[Task goal] Find the line that contains "Researcher: And M35L/F36N/V37I?"; please output it and each line after it, exactly as shown, up to the end of the entries below, skipping pictures.

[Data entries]

━━━

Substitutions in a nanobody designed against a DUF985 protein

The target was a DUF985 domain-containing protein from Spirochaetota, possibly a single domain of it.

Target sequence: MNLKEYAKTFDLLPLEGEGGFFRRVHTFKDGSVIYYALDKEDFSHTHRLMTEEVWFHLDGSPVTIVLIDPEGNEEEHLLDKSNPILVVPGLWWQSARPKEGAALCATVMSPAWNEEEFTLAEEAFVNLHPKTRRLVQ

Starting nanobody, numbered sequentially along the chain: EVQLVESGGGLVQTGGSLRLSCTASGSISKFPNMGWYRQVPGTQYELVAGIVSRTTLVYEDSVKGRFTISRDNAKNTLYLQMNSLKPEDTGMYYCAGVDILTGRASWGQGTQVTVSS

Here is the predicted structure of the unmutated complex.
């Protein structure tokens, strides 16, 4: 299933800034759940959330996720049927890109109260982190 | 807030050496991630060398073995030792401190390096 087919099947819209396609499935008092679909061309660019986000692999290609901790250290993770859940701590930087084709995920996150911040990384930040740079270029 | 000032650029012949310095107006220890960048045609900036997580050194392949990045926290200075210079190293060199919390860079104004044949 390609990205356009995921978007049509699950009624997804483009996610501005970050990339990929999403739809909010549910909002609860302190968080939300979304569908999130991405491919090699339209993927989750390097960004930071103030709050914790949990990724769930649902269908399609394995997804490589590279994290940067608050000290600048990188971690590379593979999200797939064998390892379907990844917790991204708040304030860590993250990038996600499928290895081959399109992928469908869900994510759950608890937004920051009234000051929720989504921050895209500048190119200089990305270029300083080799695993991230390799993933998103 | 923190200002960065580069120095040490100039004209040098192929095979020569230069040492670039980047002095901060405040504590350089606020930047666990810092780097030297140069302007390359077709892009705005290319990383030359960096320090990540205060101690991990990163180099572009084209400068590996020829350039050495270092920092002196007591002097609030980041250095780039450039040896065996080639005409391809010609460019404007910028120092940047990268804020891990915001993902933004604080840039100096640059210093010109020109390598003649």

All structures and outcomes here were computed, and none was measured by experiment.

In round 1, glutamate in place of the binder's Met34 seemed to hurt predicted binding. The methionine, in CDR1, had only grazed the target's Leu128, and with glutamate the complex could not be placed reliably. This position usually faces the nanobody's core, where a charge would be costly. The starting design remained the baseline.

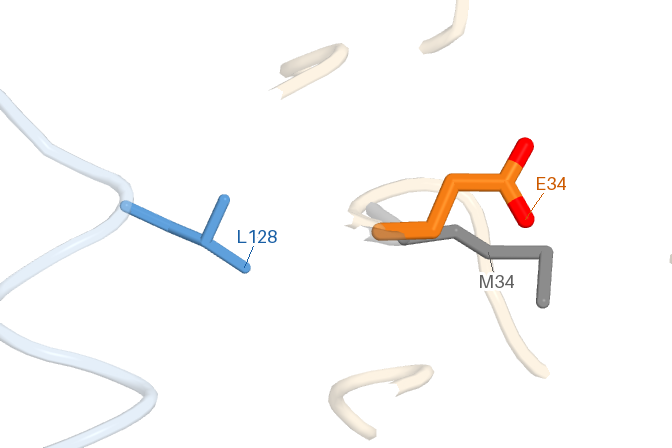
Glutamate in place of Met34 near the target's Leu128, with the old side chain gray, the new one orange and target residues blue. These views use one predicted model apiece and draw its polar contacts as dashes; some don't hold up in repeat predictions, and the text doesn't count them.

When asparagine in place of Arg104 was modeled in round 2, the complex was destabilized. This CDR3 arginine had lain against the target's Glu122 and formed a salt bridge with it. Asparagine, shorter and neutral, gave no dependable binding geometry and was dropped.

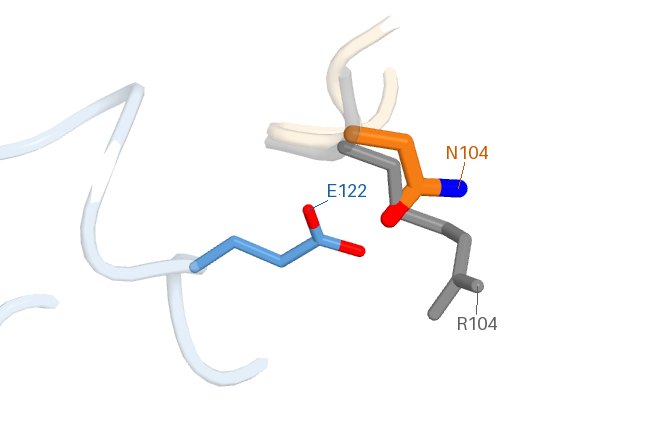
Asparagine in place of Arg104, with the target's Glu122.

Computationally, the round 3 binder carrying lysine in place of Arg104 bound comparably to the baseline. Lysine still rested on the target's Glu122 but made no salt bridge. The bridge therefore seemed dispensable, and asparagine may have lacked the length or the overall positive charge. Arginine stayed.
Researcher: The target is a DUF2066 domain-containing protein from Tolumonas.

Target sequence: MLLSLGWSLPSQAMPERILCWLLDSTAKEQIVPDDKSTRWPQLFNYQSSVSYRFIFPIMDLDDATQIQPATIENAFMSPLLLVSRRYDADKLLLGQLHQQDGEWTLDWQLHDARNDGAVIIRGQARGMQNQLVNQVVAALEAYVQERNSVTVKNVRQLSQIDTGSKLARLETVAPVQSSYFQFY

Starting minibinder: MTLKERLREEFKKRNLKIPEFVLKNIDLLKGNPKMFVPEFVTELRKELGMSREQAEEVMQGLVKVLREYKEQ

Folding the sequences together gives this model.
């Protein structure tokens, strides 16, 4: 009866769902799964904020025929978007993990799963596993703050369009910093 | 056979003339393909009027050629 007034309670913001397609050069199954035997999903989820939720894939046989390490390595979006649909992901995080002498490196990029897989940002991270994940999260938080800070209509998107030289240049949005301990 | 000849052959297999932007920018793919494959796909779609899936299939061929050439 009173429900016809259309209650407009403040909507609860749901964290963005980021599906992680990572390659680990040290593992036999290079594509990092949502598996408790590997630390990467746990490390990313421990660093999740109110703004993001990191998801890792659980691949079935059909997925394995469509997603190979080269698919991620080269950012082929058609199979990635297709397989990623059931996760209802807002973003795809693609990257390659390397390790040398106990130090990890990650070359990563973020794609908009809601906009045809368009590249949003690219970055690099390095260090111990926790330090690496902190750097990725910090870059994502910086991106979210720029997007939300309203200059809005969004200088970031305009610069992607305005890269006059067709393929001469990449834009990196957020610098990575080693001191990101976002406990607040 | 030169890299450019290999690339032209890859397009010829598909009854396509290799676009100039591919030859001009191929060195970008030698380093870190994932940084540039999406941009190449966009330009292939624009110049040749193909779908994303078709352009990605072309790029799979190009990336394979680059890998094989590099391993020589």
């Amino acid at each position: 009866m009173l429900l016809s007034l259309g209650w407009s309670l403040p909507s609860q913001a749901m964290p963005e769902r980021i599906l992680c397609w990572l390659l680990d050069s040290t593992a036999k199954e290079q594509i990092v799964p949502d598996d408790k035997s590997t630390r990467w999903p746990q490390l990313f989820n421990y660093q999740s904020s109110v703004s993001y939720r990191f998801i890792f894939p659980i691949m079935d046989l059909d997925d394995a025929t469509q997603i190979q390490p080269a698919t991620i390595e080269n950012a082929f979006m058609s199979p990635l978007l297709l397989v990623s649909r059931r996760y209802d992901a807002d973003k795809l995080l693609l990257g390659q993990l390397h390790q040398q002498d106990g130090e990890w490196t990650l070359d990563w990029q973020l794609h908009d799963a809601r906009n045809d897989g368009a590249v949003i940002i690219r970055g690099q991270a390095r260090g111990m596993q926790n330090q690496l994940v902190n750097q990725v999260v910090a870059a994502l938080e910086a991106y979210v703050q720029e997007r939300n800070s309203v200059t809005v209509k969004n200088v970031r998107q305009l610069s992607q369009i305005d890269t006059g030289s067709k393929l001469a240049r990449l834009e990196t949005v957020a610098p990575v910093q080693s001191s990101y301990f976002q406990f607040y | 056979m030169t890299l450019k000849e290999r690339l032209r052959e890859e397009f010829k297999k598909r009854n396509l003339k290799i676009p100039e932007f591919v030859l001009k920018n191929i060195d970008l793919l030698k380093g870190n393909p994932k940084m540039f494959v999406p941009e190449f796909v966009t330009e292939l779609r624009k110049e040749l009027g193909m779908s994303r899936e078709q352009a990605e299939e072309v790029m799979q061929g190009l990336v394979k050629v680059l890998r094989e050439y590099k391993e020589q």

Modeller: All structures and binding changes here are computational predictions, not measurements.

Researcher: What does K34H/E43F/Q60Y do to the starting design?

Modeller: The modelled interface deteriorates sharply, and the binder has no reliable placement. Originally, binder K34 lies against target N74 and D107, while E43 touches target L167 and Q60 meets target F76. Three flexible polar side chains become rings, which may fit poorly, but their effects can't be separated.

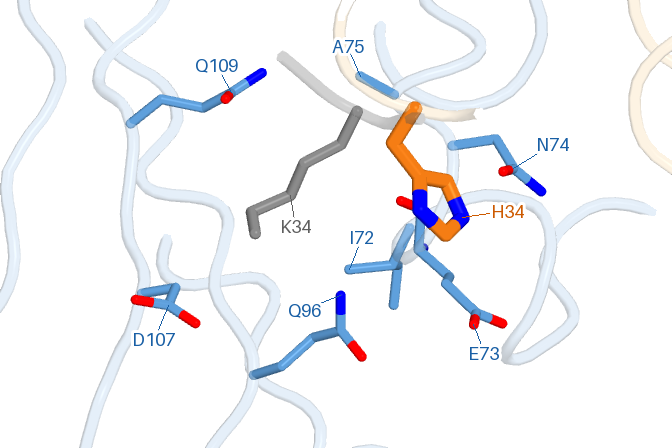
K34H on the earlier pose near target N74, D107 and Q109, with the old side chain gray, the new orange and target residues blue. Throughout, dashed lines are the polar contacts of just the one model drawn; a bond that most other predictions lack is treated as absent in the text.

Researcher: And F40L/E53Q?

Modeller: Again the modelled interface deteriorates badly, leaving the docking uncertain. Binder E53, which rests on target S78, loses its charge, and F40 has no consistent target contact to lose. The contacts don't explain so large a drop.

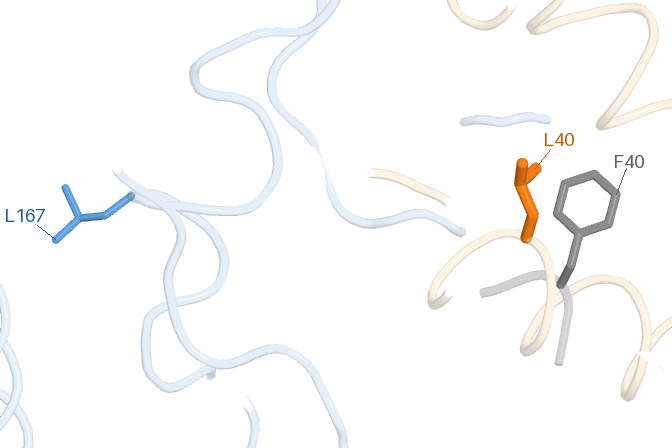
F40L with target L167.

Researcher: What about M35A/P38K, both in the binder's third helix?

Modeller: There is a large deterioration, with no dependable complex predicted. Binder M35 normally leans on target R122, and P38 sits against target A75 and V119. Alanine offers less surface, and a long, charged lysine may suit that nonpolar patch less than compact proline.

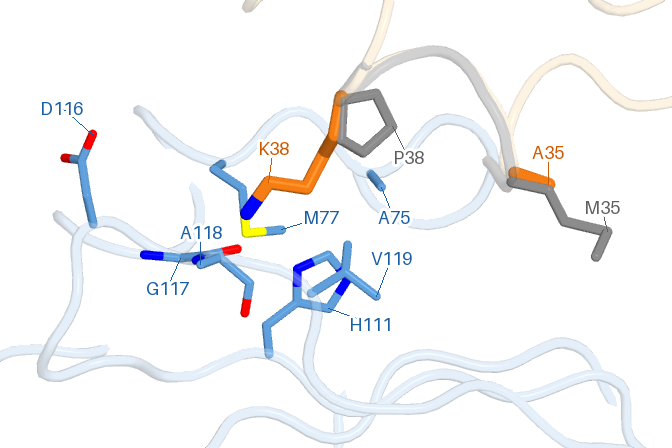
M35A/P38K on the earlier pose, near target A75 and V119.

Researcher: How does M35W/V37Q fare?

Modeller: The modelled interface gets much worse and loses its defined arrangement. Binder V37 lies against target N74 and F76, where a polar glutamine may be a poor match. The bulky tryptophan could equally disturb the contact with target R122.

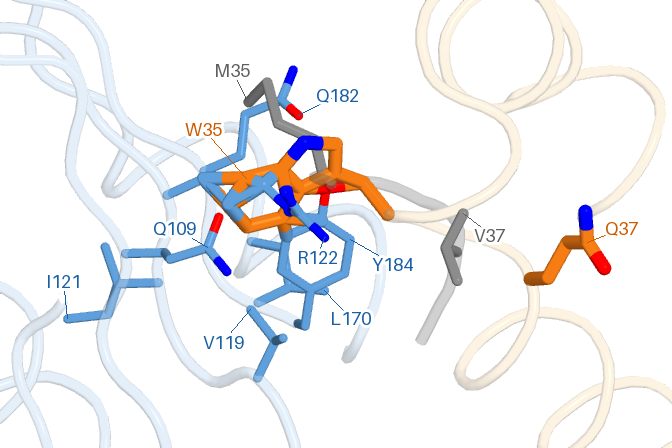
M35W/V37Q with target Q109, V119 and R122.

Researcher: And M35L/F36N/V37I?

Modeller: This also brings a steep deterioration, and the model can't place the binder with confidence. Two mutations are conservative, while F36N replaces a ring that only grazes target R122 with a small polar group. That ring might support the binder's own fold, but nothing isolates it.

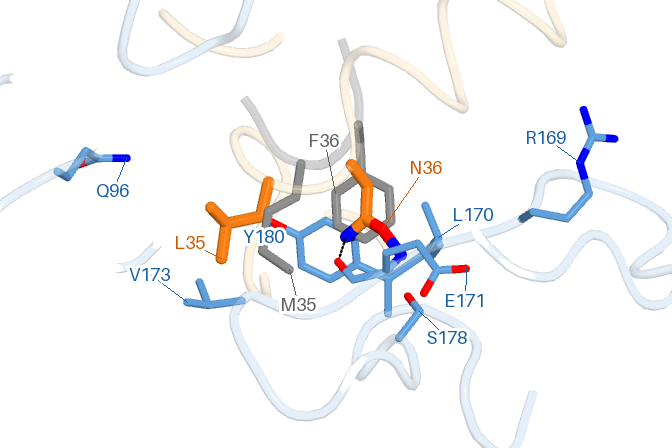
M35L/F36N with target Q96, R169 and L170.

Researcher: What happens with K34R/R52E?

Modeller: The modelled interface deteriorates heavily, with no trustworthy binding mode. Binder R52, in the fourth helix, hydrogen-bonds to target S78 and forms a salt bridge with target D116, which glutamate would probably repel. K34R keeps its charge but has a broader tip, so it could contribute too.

━━━

[Exercise output]
Researcher: And M35L/F36N/V37I?

Modeller: This also brings a steep deterioration, and the model can't place the binder with confidence. Two mutations are conservative, while F36N replaces a ring that only grazes target R122 with a small polar group. That ring might support the binder's own fold, but nothing isolates it.

M35L/F36N with target Q96, R169 and L170.

Researcher: What happens with K34R/R52E?

Modeller: The modelled interface deteriorates heavily, with no trustworthy binding mode. Binder R52, in the fourth helix, hydrogen-bonds to target S78 and forms a salt bridge with target D116, which glutamate would probably repel. K34R keeps its charge but has a broader tip, so it could contribute too.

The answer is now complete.